(Data supplied Opens)

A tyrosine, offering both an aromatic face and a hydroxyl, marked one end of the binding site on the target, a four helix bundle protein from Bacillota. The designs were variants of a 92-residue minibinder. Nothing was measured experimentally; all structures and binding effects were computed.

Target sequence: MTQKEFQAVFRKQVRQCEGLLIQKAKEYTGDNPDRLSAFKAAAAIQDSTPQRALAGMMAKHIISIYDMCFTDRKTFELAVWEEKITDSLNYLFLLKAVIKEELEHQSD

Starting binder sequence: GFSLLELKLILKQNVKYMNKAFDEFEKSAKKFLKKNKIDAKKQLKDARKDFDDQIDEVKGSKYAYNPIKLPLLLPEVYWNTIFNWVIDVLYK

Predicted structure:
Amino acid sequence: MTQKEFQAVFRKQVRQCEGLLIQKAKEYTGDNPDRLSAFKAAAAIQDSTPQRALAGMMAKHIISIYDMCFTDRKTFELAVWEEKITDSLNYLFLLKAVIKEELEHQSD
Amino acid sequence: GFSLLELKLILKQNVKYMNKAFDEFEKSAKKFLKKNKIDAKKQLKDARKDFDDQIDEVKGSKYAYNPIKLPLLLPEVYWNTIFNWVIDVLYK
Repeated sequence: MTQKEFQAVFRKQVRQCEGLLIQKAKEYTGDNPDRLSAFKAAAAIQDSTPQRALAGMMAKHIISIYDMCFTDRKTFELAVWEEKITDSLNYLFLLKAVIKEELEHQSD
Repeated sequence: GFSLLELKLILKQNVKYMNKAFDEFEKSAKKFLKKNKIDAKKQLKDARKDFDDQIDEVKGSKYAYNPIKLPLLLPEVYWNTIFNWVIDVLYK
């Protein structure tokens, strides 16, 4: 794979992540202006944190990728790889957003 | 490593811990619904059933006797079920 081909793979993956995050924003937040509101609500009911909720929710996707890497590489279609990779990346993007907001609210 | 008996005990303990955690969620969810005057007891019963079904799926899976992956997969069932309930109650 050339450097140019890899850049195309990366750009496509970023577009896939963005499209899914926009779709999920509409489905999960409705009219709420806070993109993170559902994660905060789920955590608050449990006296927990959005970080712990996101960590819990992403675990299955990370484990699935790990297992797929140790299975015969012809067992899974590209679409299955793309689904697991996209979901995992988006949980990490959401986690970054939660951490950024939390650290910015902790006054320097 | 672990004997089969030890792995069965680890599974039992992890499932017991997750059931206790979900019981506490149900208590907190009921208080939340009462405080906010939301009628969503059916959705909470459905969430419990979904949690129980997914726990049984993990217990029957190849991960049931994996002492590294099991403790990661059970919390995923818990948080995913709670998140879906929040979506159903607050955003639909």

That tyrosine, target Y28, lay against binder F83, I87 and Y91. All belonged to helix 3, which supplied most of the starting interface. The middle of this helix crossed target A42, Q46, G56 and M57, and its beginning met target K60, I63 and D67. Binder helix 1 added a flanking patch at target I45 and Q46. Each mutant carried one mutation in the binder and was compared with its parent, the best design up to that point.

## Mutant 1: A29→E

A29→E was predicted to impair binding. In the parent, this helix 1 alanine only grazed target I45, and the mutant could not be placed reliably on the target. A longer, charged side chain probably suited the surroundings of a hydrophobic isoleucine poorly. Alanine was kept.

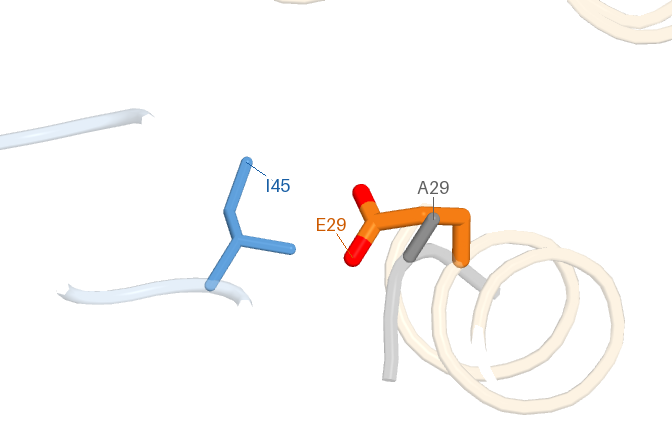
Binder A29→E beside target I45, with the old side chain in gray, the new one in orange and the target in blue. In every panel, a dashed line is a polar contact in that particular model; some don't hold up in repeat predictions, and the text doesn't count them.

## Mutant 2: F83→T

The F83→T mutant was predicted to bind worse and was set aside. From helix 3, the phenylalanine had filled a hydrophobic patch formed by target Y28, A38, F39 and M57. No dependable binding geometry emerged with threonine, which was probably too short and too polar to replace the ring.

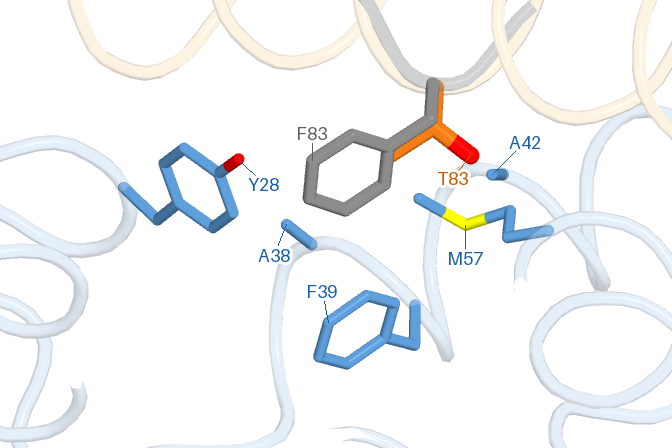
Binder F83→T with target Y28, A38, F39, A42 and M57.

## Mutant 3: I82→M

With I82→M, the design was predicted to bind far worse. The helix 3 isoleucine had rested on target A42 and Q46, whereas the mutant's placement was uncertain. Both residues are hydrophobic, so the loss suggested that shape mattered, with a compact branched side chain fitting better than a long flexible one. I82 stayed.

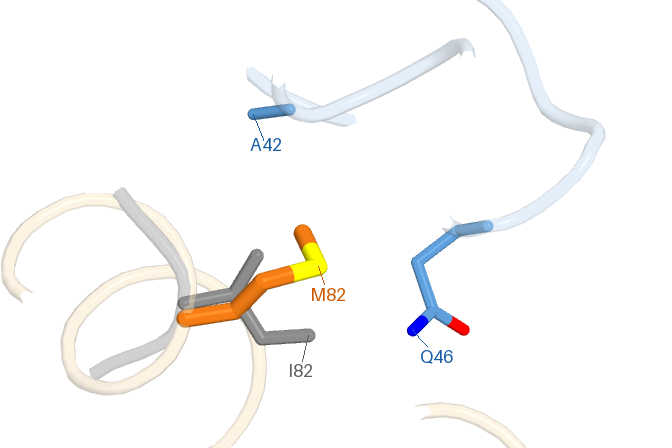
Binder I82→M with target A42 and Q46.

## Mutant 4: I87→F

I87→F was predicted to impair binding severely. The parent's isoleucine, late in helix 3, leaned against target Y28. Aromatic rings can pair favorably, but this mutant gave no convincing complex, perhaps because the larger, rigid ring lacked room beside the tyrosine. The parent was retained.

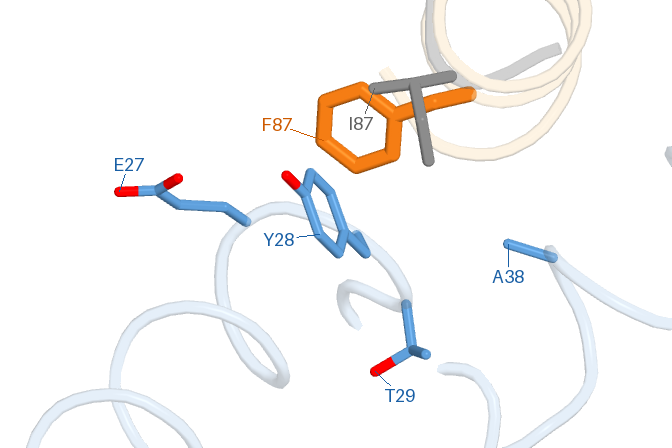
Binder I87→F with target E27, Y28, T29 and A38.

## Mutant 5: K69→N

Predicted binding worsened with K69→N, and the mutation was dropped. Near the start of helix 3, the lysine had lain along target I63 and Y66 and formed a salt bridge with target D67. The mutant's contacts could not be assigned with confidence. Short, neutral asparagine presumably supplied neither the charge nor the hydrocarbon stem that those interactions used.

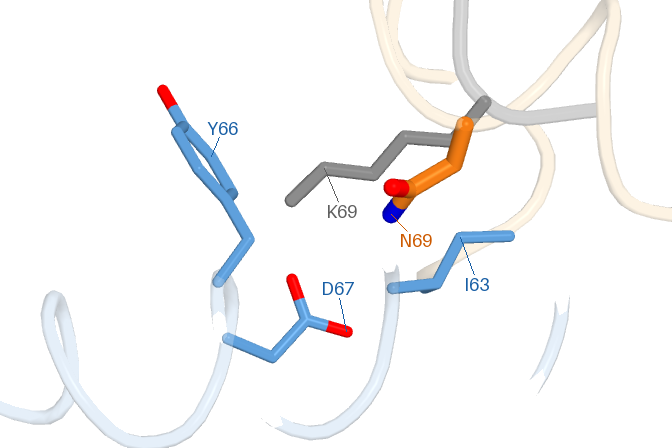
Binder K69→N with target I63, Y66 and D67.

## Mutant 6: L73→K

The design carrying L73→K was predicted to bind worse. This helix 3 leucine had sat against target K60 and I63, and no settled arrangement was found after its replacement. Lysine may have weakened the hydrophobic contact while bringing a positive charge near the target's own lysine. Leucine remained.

(Data supplied Closes)

### Exercise brief
From the line containing "## Mutant 3: I82→M" through the last line of the material above, write out each line exactly, leaving aside all pictures.

### Answer to this task
## Mutant 3: I82→M

With I82→M, the design was predicted to bind far worse. The helix 3 isoleucine had rested on target A42 and Q46, whereas the mutant's placement was uncertain. Both residues are hydrophobic, so the loss suggested that shape mattered, with a compact branched side chain fitting better than a long flexible one. I82 stayed.

Binder I82→M with target A42 and Q46.

## Mutant 4: I87→F

I87→F was predicted to impair binding severely. The parent's isoleucine, late in helix 3, leaned against target Y28. Aromatic rings can pair favorably, but this mutant gave no convincing complex, perhaps because the larger, rigid ring lacked room beside the tyrosine. The parent was retained.

Binder I87→F with target E27, Y28, T29 and A38.

## Mutant 5: K69→N

Predicted binding worsened with K69→N, and the mutation was dropped. Near the start of helix 3, the lysine had lain along target I63 and Y66 and formed a salt bridge with target D67. The mutant's contacts could not be assigned with confidence. Short, neutral asparagine presumably supplied neither the charge nor the hydrocarbon stem that those interactions used.

Binder K69→N with target I63, Y66 and D67.

## Mutant 6: L73→K

The design carrying L73→K was predicted to bind worse. This helix 3 leucine had sat against target K60 and I63, and no settled arrangement was found after its replacement. Lysine may have weakened the hydrophobic contact while bringing a positive charge near the target's own lysine. Leucine remained.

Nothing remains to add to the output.